● **WHAT YOU HAVE TO DO**: Among the following entries, how many lines hold the string "overlaid"? State only the number.

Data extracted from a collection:

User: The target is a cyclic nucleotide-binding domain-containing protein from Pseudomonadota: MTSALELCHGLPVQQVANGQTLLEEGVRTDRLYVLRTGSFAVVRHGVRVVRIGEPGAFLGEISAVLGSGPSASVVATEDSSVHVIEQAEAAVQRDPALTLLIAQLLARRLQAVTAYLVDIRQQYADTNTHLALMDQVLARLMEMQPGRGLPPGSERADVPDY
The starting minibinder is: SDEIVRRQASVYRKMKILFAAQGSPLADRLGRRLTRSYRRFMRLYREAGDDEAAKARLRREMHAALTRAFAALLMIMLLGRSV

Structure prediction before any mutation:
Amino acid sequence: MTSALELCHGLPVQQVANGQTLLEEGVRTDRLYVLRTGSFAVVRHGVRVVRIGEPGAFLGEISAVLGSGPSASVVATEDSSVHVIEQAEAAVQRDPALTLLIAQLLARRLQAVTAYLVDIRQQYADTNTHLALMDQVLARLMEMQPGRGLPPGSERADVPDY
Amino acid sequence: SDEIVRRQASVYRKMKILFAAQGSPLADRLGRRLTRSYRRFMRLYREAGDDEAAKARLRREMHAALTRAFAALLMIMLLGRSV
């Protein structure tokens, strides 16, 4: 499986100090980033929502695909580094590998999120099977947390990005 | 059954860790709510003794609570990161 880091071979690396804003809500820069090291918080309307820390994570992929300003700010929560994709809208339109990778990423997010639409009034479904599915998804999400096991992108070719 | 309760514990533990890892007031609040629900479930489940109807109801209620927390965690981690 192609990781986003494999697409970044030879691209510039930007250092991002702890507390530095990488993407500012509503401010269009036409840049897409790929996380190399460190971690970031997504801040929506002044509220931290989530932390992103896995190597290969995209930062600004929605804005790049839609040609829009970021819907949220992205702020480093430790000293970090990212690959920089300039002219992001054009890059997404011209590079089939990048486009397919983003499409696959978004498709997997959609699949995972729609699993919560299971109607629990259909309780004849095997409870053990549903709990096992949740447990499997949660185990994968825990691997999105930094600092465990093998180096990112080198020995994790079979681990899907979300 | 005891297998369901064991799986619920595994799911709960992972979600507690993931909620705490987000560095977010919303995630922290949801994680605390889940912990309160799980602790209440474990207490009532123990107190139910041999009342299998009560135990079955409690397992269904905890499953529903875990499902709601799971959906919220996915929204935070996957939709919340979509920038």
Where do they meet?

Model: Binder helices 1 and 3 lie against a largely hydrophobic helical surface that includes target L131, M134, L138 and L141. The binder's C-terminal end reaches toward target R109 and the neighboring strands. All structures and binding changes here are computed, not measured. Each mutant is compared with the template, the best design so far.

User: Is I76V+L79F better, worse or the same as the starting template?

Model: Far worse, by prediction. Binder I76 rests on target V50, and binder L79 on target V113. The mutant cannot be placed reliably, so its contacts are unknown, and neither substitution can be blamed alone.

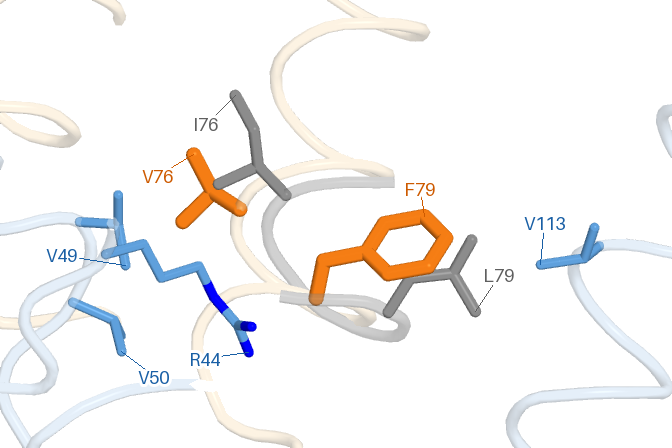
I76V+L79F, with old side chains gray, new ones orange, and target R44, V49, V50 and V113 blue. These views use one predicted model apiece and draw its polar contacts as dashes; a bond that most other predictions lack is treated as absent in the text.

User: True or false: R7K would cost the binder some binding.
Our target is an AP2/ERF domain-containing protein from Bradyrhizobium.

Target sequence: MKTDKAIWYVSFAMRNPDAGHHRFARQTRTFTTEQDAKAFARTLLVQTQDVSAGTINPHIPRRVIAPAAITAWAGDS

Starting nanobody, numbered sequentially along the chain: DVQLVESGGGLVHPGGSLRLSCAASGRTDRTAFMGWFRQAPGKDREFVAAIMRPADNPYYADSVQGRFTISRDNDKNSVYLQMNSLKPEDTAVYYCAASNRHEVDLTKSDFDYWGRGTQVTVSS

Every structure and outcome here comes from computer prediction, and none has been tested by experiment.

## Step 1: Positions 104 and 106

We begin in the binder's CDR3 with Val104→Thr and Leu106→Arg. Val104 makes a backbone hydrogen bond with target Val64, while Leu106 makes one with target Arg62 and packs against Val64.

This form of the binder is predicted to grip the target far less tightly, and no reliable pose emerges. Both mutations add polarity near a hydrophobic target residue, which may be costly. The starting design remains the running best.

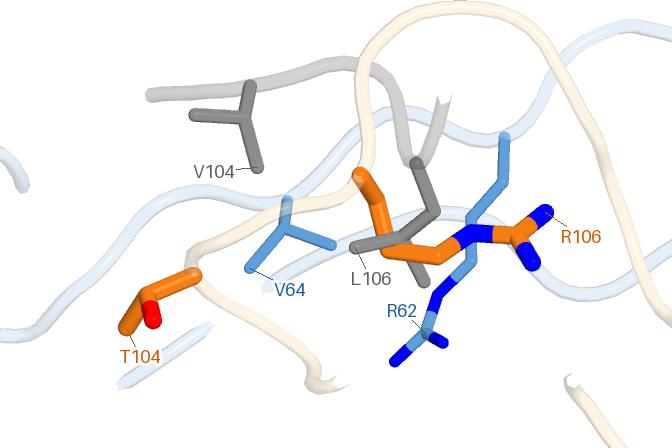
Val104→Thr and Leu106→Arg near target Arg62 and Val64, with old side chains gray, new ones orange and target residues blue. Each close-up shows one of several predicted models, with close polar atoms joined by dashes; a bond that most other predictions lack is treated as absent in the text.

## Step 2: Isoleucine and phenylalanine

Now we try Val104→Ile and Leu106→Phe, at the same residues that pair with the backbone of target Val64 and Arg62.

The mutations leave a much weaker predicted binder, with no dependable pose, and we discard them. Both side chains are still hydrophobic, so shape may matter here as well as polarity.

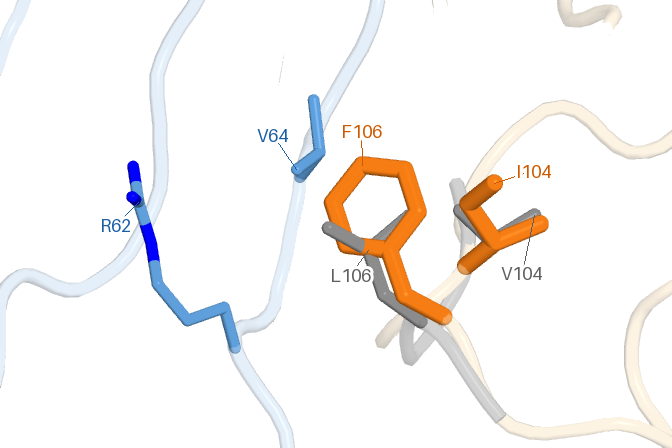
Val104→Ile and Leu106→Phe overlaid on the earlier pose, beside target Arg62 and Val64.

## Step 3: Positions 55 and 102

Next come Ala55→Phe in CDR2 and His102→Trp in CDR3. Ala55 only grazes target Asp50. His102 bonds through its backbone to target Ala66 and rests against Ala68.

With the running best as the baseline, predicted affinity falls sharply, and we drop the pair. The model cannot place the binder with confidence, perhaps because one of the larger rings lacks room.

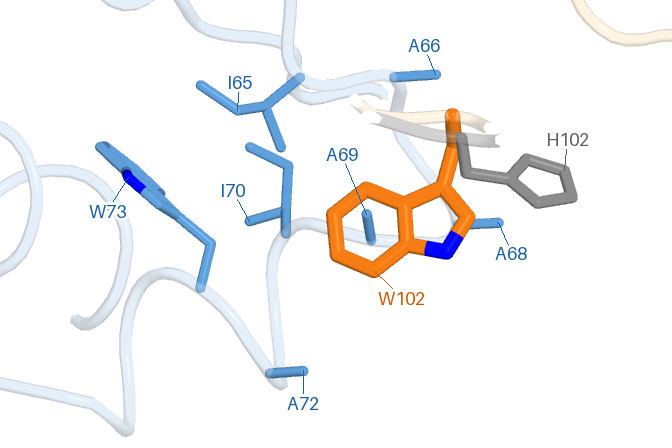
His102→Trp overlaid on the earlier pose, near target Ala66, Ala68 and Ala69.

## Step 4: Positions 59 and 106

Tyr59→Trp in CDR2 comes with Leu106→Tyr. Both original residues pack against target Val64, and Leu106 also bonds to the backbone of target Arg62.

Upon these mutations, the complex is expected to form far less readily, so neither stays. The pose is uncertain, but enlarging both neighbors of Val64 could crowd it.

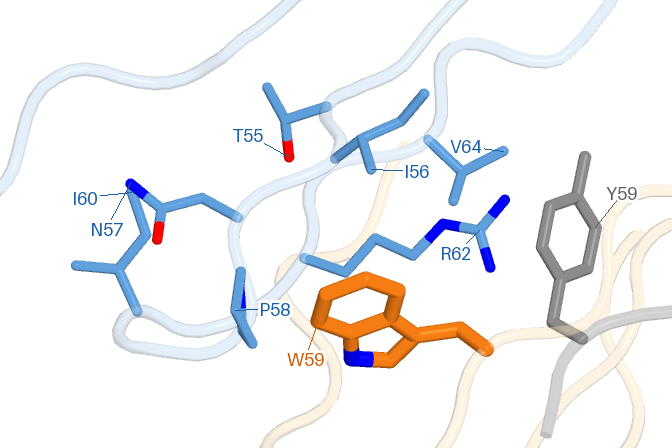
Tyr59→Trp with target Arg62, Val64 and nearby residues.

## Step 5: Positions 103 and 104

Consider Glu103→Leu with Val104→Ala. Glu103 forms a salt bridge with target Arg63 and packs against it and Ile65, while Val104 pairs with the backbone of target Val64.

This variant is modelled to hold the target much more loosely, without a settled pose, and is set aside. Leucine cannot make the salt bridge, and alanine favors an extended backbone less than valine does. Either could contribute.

● **ANSWER SECTION**: 2